*Work instructions*
Where a line in the records below includes "binding", pull that line out.

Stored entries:
*** Begin section ***
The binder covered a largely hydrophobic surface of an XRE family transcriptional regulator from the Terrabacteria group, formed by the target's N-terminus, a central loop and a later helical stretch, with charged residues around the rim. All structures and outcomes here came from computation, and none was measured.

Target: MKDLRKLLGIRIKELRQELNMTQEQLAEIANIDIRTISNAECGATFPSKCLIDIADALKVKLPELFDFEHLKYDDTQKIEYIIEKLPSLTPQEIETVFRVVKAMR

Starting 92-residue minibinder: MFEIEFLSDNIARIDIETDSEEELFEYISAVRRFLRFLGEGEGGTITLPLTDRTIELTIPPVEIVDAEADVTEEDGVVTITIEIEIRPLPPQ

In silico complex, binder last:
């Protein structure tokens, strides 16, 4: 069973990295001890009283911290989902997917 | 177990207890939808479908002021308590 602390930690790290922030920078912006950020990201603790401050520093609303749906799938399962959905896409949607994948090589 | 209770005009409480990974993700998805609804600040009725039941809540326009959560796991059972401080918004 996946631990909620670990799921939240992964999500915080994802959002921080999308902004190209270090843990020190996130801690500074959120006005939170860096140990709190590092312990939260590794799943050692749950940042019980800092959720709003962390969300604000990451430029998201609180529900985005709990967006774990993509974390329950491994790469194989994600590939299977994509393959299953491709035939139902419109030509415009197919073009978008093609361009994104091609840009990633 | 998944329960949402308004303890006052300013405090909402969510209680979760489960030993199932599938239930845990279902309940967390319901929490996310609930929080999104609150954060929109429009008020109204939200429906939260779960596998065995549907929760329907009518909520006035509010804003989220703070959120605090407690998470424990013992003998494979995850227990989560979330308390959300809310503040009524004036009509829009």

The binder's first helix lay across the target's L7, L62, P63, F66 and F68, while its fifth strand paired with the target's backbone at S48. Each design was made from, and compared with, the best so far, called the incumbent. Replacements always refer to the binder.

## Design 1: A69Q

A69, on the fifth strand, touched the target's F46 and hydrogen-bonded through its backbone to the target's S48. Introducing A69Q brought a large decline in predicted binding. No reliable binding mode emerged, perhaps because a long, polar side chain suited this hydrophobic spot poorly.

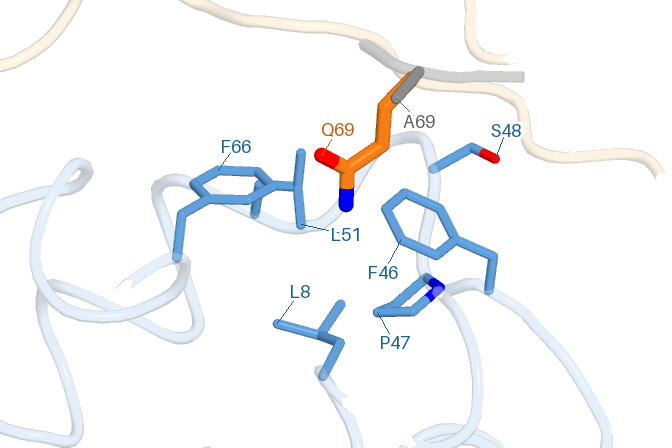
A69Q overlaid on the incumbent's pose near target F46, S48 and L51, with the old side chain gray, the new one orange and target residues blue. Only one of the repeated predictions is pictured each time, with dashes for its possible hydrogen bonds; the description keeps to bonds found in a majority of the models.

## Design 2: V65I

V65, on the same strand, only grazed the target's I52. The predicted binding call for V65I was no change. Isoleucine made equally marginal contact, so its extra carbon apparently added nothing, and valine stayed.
*** End section ***
*Result below*
A69, on the fifth strand, touched the target's F46 and hydrogen-bonded through its backbone to the target's S48. Introducing A69Q brought a large decline in predicted binding. No reliable binding mode emerged, perhaps because a long, polar side chain suited this hydrophobic spot poorly.
V65, on the same strand, only grazed the target's I52. The predicted binding call for V65I was no change. Isoleucine made equally marginal contact, so its extra carbon apparently added nothing, and valine stayed.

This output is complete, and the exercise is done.